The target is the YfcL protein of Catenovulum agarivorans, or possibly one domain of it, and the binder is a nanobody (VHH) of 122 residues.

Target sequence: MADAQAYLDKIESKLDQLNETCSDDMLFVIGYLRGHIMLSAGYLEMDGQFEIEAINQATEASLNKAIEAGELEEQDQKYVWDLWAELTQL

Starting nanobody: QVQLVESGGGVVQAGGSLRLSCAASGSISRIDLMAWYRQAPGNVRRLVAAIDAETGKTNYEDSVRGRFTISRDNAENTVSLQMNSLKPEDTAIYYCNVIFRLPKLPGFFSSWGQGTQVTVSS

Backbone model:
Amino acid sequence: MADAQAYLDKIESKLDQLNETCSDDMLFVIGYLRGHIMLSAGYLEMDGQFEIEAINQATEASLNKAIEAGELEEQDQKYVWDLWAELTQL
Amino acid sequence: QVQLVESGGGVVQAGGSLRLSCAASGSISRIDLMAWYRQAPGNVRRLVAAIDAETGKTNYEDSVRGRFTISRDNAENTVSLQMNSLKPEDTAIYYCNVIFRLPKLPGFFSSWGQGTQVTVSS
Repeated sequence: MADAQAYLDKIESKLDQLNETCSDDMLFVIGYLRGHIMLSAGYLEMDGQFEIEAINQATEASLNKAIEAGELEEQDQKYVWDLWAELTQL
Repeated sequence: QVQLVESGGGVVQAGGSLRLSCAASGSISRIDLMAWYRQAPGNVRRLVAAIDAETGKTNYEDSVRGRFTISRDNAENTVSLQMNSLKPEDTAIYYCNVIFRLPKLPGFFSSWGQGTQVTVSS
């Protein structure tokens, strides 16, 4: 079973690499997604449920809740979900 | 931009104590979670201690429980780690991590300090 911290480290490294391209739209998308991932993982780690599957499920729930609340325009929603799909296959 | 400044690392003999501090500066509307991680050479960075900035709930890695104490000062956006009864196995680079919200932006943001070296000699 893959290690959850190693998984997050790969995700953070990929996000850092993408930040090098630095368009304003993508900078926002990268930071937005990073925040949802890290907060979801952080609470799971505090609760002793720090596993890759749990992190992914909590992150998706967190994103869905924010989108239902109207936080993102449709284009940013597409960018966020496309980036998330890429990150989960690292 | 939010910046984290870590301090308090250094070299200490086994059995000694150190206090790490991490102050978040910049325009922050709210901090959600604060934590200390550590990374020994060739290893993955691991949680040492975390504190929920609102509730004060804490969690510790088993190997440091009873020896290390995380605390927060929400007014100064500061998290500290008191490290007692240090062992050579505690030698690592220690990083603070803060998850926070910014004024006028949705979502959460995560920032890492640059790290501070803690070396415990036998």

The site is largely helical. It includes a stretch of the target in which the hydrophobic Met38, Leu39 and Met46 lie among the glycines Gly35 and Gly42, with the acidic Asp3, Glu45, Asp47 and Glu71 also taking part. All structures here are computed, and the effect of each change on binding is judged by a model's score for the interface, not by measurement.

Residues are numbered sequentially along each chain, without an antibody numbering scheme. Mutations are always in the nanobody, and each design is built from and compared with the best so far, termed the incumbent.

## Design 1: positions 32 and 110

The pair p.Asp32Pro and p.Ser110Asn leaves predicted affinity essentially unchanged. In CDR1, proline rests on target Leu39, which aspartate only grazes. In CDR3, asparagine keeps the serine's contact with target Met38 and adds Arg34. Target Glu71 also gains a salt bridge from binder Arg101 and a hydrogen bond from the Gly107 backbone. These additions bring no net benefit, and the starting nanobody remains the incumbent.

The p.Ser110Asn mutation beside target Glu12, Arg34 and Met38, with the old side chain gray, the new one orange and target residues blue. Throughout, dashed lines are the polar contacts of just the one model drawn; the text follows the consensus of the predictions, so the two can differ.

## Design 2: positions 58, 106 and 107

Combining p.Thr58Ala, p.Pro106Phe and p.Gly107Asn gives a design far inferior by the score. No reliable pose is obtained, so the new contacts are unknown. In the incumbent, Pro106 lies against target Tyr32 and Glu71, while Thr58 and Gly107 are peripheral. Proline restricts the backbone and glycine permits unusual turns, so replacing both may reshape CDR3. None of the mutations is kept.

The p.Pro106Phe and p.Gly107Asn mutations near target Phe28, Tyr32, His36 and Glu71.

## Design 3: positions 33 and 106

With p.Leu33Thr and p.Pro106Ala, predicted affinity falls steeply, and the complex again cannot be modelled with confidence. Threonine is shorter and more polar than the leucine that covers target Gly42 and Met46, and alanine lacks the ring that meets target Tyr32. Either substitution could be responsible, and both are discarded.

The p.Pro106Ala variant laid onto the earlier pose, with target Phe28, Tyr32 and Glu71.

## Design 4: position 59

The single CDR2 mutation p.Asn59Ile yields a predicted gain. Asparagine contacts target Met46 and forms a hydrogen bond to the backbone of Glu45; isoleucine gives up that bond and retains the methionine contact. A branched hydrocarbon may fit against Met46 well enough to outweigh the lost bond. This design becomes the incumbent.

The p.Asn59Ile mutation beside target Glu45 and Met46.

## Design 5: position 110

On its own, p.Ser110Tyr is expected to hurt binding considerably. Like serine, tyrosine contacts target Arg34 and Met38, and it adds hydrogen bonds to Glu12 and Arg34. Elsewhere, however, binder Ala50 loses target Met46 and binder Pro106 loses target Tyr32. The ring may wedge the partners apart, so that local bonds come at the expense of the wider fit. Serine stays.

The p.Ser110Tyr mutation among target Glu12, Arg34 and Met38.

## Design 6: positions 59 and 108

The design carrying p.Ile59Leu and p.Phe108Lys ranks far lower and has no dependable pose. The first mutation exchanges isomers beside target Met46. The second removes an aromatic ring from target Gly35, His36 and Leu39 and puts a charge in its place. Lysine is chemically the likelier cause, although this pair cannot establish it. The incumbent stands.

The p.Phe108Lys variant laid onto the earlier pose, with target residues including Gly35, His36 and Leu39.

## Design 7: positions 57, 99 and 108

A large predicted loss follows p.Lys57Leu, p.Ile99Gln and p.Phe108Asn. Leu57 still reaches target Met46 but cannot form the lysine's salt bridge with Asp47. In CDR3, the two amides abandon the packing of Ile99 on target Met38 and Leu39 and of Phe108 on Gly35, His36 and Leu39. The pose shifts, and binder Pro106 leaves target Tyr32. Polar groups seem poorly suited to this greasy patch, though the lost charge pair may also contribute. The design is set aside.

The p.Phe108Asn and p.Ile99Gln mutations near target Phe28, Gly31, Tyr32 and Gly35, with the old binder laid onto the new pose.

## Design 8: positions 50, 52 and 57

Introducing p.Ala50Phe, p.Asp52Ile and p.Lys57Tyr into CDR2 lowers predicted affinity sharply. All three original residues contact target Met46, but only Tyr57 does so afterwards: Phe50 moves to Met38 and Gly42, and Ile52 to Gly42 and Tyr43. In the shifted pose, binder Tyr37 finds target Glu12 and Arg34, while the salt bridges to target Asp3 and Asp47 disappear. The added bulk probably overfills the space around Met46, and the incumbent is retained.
● ● ● ●
▶ [What to work on] Copy from the entries above each line in which the string "chain" can be found.

▶ [Task response]
Residues are numbered sequentially along each chain, without an antibody numbering scheme. Mutations are always in the nanobody, and each design is built from and compared with the best so far, termed the incumbent.
The p.Ser110Asn mutation beside target Glu12, Arg34 and Met38, with the old side chain gray, the new one orange and target residues blue. Throughout, dashed lines are the polar contacts of just the one model drawn; the text follows the consensus of the predictions, so the two can differ.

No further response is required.